Но решимость Габриэля исчезала каждый раз, как только он встречал Марию; глядя на нее, он моментально забывал и о неприятностях, которые она ему причинила, и о том, что она из рода Дельгато. Пальцы непроизвольно коснулись свежего шрама на щеке. “Глупец, — подумал он, — пусть это служит тебе напоминанием каждый раз, когда забудешь, с кем имеешь дело. Она такая же, как и все остальные Дельгато, и уж, конечно, ничем не отличается от своего трижды проклятого братца!"
Габриэль не любил вспоминать последние дни пребывания в Пуэрто-Белло. Каждый раз он как бы заново ощущал боль, которую испытал, узнав о предательстве Марии. Ведь Дженкинс поймал ее, когда она бежала, чтобы присоединиться к Диего. Мысли об этом терзали его в те дни не меньше, чем боль от ран. Он не знал, что ждет их впереди и как сложится жизнь, но готов был признать, что эта девушка, разбудив в нем глубокое чувство, о возможности существования которого он и не подозревал, волновала его так, как не волновала еще ни одна женщина.
Нахмуренные брови и суровый взгляд Габриэля привлекли внимание губернатора.
— Дорогой Ланкастер, если вино вам не по душе, прошу, скажите об этом, и я прикажу подать другое.
Только не сидите с таким хмурым видом.
Обворожительная улыбка моментально осветила лицо Габриэля.
— Прошу прощения, сэр! Должен признаться, что мои мысли были далеко отсюда. — Он сделал глоток и добавил:
— А ваше вино, как всегда, великолепно! Сидя напротив Габриэля, сэр Томас Модифорд бросил на него насмешливый взгляд.
— У этого парня слишком бойкий язык! Хотя на этот раз он абсолютно прав!
До своего нынешнего поста пятидесятипятилетний сэр Томас Модифорд был губернатором острова Барбадос. Удачливый плантатор, он был вполне доволен жизнью, когда Карл II предложил ему должность губернатора Ямайки. Как верный подданный он без лишних слов упаковал вещи и вместе с семьей и слугами отбыл в гавань Порт-Рояль — это логово разбоя, которое новый губернатор искренне надеялся превратить в оплот респектабельности.

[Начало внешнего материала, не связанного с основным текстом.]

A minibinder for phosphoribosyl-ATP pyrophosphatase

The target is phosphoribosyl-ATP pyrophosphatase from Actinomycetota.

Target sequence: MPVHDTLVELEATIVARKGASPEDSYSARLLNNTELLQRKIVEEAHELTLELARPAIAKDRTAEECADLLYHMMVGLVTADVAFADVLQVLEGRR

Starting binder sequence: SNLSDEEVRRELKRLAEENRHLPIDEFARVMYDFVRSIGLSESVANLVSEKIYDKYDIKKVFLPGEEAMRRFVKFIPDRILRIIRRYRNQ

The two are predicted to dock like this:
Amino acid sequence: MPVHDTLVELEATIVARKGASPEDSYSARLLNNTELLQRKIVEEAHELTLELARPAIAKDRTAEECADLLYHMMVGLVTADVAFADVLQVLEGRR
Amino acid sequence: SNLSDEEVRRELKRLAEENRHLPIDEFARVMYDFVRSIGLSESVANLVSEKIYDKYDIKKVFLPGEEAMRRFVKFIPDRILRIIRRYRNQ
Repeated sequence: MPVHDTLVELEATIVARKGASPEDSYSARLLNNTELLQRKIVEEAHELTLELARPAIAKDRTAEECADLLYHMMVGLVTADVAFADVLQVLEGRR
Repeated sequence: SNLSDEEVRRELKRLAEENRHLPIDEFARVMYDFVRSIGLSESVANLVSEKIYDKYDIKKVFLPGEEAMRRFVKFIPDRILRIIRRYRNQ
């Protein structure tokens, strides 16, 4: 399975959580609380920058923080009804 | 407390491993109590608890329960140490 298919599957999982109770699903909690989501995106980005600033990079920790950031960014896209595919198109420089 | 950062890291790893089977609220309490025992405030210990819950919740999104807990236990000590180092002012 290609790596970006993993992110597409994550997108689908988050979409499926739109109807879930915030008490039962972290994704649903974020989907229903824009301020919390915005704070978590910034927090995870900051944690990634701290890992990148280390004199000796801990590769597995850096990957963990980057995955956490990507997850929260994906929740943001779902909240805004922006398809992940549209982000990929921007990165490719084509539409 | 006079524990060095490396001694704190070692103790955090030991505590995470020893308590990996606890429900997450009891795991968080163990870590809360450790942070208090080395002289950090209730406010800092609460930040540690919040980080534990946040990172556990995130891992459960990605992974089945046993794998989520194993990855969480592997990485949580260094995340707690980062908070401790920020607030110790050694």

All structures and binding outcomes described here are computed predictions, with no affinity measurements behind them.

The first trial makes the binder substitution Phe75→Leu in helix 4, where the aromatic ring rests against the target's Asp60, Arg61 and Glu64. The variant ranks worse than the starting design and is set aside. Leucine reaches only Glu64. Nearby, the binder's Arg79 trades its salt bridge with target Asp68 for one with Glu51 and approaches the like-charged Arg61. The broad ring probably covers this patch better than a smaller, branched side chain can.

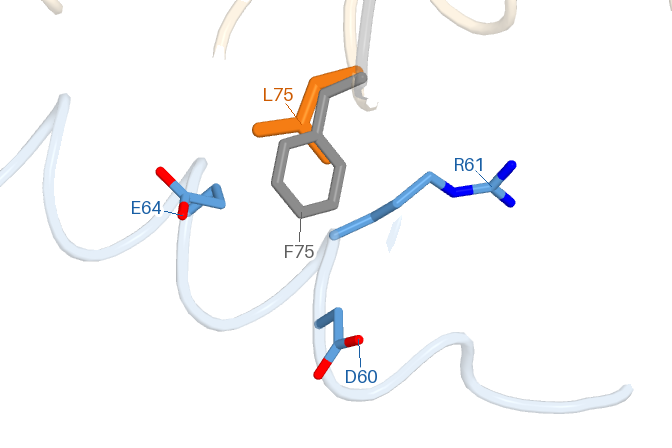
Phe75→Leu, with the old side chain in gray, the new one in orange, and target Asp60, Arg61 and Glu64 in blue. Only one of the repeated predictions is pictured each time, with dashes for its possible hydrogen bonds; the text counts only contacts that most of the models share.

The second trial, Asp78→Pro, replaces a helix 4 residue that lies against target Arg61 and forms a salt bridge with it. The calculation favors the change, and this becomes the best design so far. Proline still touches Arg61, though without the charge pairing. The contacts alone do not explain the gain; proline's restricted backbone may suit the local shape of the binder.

Исполненный планов на будущее, которые должны были послужить процветанию острова и увеличению его колонии, Модифорд прибыл на остров четыре года назад, в 1664 году. Намереваясь искоренить пиратство, он решил не выдавать разрешений на каперство и не делать из Порт-Рояля надежного пристанища для пиратских судов. Он собирался учредить органы местного управления, члены которого избирались бы из числа свободных граждан острова.
Новый губернатор привез с собой девятьсот восемьдесят семь поселенцев, которые должны были стать ядром новой колонии. Каждому из них по приезде было обещано по тридцать акров свободной земли, в это сыграло решающую роль. Люди бросили насиженные места на Барбадосе и отправились вслед за Модифордом.
За время правления он многое сделал для того, чтобы обеспечить экономическую стабильность и порядок, жизненно необходимые для нормального существования и работы приехавших с ним людей. Модифорд был убежден, что, если разумно хозяйствовать, остров в скором времени начнет процветать. В целом он сделал для острова гораздо больше, чем все его предшественники, вместе взятые. Но в одном он потерпел неудачу — не смог избавиться от морских разбойников.
Нет, он прилагал немало усилий, чтобы пираты забыли дорогу к острову: например, конфисковывал суда, и для устрашения пиратской братии даже приковал цепями на видном месте несколько наиболее отчаянных головорезов, оставив их умирать от голода и жажды, но все это оказалось напрасным.